The following is an excerpt from OpinionJournal.com’s “Best of the Web” written by the editor, James Taranto.

Help Wanted
“Bank Rob Crew Sought”–headline, WSB-AM Web site (Atlanta), Dec. 18

Is ‘Social Work’ Mere Ideology?
“A former student at the Rhode Island College School of Social Work is suing the school and several of his professors for discrimination, saying he was persecuted by the school’s ‘liberal political machine’ for being a conservative,” Fox News reports:

William Felkner, 45, says the New England college and six professors wouldn’t approve his final project on welfare reform because he was on the “wrong” side of political issues and countered the school’s “progressive” liberal agenda.

Felkner said his problems with his professors began in his first semester, in the fall of 2004, when he objected in an e-mail to one of his professors that the school was showing and promoting Michael Moore’s “Fahrenheit 9/11” on campus. He said he objected because no opposing point of view was presented.

He said Professor James Ryczek wrote to him on Oct. 15, 2004, saying he was proud of his bias and questioning Felkner’s ability to “fit with the profession.”

“I think the biases and predilections I hold toward how I see the world and how it should be are why I am a social worker. In the words of a colleague, I revel in my biases,” he wrote. . . .

Felkner says he was also discriminated against by Professor Roberta Pearlmutter, who he says refused to allow him to participate in a group project lobbying for a conservative issue because the assignment was to lobby for a liberal issue. He alleges that Perlmutter spent a 50-minute class “assailing” his views and allowed students to openly ridicule his conservative positions, and that she reduced his grade because he was not “progressive.”

This quote from a social-work prof at another college intrigued us:

Kim Strom-Gottfried, professor of social work at U.N.C. Chapel Hill, said that faculty members should not impose their politics on students.

“My bottom line is I think clearly as faculty we have to appraise our students based on required competencies and demonstrations of that, whether critical thinking or whatever, but there shouldn’t be a belief litmus test for joining the profession or for an assignment,” Strom-Gottfried said.

“The questions I have in cases such as his–why would someone choose to affiliate with a profession that’s so at odds with his beliefs and his value-base? That’s always a question for me,” she said.

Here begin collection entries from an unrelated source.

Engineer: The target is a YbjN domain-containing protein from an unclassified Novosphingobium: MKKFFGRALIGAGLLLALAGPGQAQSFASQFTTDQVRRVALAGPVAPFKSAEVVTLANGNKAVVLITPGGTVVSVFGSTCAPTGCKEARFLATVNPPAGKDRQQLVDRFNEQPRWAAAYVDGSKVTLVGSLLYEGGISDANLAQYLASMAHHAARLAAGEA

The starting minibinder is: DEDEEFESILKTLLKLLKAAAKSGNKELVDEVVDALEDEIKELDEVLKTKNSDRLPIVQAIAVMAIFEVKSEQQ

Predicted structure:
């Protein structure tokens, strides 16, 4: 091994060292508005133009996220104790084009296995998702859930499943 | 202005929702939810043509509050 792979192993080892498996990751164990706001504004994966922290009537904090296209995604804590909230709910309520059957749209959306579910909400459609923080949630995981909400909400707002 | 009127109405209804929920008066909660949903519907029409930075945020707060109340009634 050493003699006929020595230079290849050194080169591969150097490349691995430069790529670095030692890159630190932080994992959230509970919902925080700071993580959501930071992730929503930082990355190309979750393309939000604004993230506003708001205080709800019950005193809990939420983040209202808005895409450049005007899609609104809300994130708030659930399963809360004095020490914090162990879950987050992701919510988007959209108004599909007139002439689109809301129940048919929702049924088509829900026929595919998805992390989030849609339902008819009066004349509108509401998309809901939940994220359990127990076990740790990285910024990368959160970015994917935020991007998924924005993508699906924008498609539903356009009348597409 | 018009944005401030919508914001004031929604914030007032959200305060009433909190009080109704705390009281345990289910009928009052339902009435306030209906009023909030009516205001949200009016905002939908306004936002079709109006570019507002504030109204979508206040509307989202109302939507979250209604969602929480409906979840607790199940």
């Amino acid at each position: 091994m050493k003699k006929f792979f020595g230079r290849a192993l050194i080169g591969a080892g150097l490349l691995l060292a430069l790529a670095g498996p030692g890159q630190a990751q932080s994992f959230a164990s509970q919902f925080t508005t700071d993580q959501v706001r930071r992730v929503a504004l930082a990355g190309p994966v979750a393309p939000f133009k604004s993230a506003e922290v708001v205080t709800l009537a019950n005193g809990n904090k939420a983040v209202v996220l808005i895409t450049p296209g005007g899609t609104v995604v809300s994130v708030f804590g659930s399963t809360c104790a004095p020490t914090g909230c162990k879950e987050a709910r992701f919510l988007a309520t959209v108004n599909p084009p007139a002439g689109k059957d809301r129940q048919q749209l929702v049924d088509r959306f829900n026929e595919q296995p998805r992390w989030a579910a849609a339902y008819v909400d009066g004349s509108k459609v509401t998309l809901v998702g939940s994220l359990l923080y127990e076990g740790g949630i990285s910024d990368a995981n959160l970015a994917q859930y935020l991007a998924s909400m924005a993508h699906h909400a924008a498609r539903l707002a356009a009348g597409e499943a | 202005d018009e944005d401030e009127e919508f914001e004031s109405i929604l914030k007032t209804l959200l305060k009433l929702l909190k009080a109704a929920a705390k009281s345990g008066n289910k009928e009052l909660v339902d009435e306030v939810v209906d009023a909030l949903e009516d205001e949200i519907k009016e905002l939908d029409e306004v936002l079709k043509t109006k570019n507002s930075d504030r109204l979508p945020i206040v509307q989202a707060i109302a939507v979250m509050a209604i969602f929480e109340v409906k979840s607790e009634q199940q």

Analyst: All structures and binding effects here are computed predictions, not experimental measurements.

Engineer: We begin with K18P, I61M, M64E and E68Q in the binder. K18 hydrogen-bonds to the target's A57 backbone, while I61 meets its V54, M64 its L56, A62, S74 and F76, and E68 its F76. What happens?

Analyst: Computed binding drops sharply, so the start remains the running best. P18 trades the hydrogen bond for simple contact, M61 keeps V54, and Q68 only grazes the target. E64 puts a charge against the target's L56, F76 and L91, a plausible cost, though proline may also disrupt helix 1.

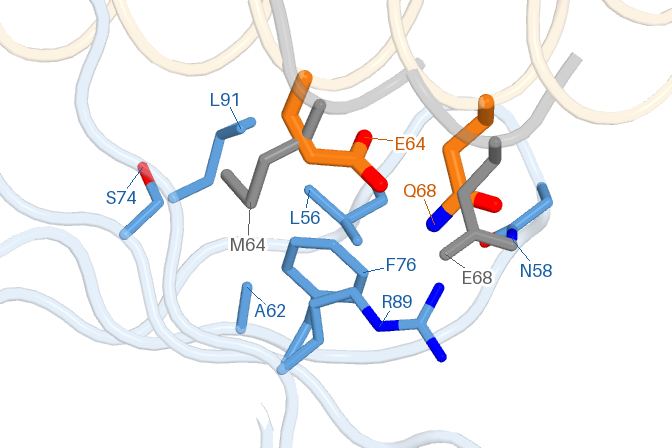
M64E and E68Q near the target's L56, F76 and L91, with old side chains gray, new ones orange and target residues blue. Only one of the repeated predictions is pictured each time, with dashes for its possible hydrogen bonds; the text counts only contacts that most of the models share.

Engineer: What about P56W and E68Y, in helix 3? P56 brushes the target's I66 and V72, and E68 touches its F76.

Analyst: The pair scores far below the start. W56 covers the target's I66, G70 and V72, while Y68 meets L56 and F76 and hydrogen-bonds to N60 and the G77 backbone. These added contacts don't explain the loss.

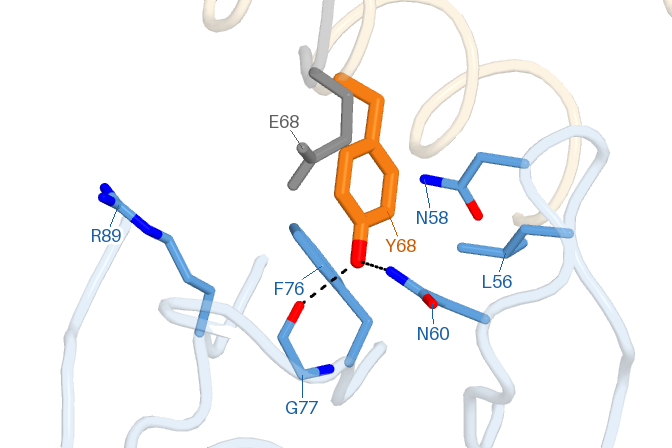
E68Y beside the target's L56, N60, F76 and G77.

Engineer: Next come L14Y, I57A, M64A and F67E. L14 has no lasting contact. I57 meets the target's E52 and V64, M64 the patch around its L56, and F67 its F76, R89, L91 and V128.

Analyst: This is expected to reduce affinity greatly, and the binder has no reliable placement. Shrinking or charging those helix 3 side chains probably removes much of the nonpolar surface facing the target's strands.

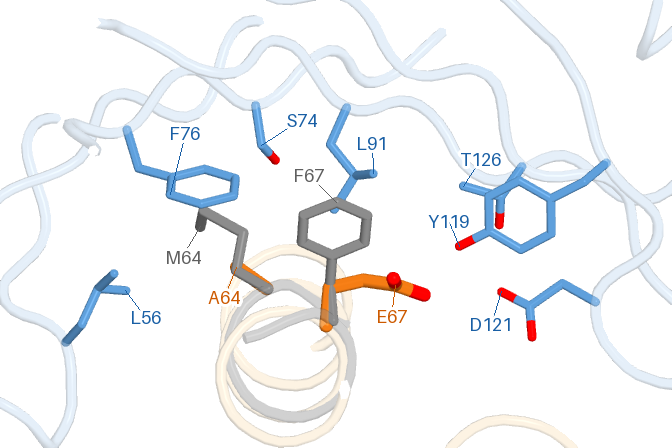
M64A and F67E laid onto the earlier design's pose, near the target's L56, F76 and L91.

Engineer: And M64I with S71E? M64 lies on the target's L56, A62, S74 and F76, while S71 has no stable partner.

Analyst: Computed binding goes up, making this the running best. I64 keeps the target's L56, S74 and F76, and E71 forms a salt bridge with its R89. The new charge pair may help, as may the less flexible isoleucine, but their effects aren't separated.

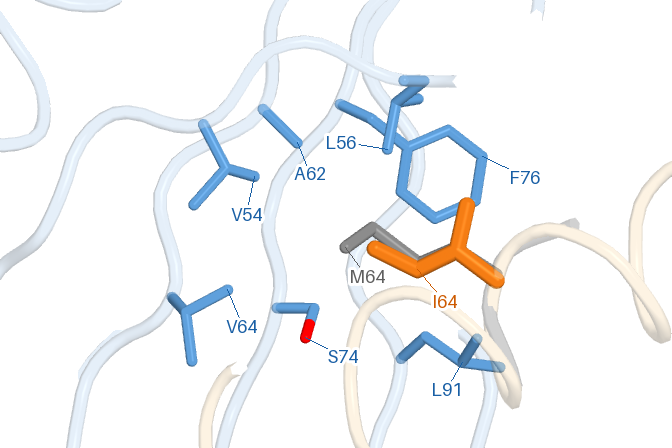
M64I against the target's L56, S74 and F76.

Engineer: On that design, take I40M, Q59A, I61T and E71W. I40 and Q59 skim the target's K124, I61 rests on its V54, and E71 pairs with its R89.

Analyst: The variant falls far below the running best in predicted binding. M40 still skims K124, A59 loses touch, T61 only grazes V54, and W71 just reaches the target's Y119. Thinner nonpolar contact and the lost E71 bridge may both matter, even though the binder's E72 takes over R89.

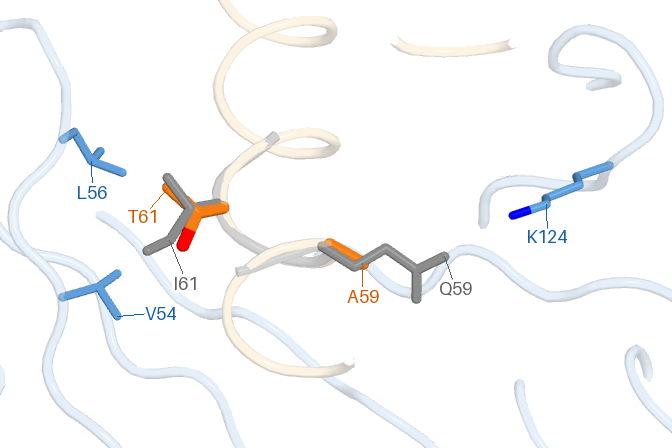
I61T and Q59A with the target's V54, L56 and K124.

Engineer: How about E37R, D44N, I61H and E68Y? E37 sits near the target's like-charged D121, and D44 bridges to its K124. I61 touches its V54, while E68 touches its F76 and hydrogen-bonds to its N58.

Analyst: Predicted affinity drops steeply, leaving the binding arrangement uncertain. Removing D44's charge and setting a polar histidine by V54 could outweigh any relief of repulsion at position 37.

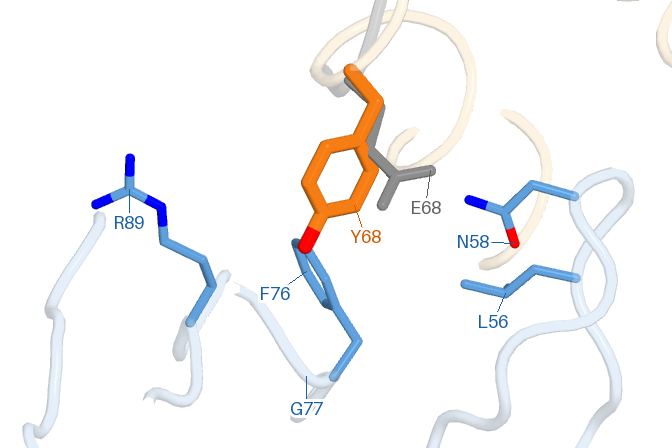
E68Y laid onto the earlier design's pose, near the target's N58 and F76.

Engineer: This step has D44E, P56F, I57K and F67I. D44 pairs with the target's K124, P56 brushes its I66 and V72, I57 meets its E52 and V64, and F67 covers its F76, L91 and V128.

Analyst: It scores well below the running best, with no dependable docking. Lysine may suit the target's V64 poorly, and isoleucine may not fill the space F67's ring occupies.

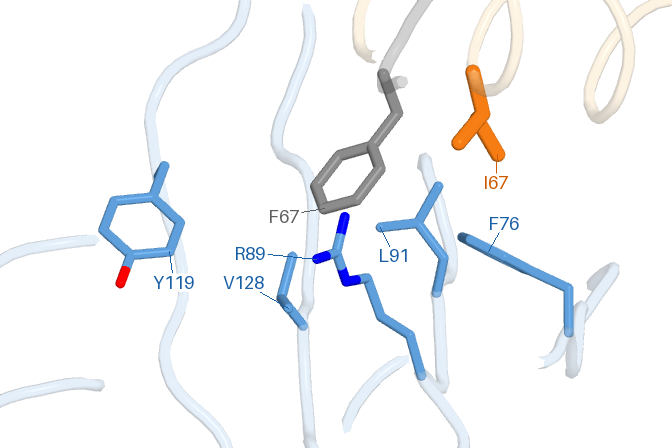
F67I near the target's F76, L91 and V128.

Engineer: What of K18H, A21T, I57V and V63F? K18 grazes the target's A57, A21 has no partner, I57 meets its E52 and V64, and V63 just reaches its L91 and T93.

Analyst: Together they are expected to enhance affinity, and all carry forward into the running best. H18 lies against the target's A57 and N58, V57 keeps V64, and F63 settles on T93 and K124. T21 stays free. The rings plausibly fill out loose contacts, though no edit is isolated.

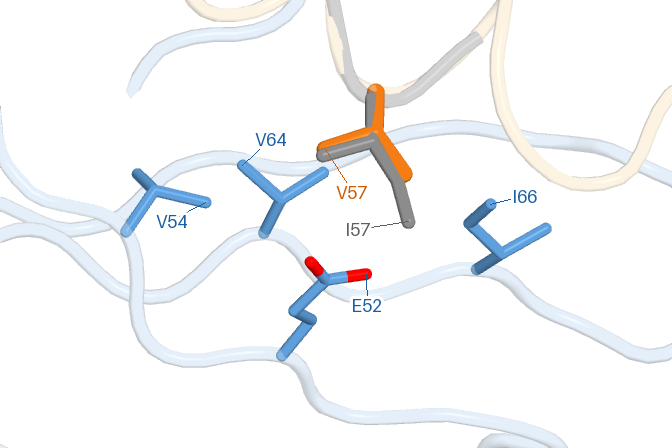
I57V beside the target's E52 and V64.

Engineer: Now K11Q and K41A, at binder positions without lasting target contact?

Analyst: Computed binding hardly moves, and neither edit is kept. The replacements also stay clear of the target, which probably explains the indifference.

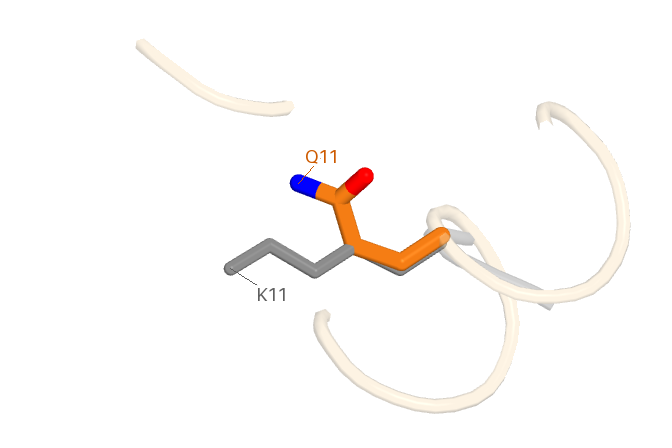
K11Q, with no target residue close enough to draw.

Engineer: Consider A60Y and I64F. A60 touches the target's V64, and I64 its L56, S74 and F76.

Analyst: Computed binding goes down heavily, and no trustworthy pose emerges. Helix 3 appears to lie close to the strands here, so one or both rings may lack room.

A curious attitude: She doesn’t approve of the faculty imposing its politics, but she seems to think those politics are inherent to the “profession,” so that social work is “at odds” with the “beliefs” and “value-base” of anyone who is conservative politically.

As we tried to make sense of this, we realized that we really don’t know exactly what “social work” is. We tracked down this definition from the Web site of the International Federation of Social Workers:

The social work profession promotes social change, problem solving in human relationships and the empowerment and liberation of people to enhance well-being. Utilising theories of human behaviour and social systems, social work intervenes at the points where people interact with their environments. Principles of human rights and social justice are fundamental to social work.

This does have an ideological tilt that you wouldn’t find in, say, the study of physics. Yet social work does at least have pretensions of science:

Social work bases its methodology on a systematic body of evidence-based knowledge derived from research and practice evaluation, including local and indigenous knowledge specific to its context.

If you were really interested in applying “evidence-based knowledge” in the furtherance of “social justice,” studying welfare reform would seem an eminently worthy endeavor. But if Felkner’s allegations are true, the members of the faculty at the Rhode Island College School of Social Work have already made up their mind. Whatever element of science there is in social work has given way to prejudice and preconception. If Felkner proves his case, lawmakers in Providence might consider doing the taxpayers a favor and simply shutting the school down.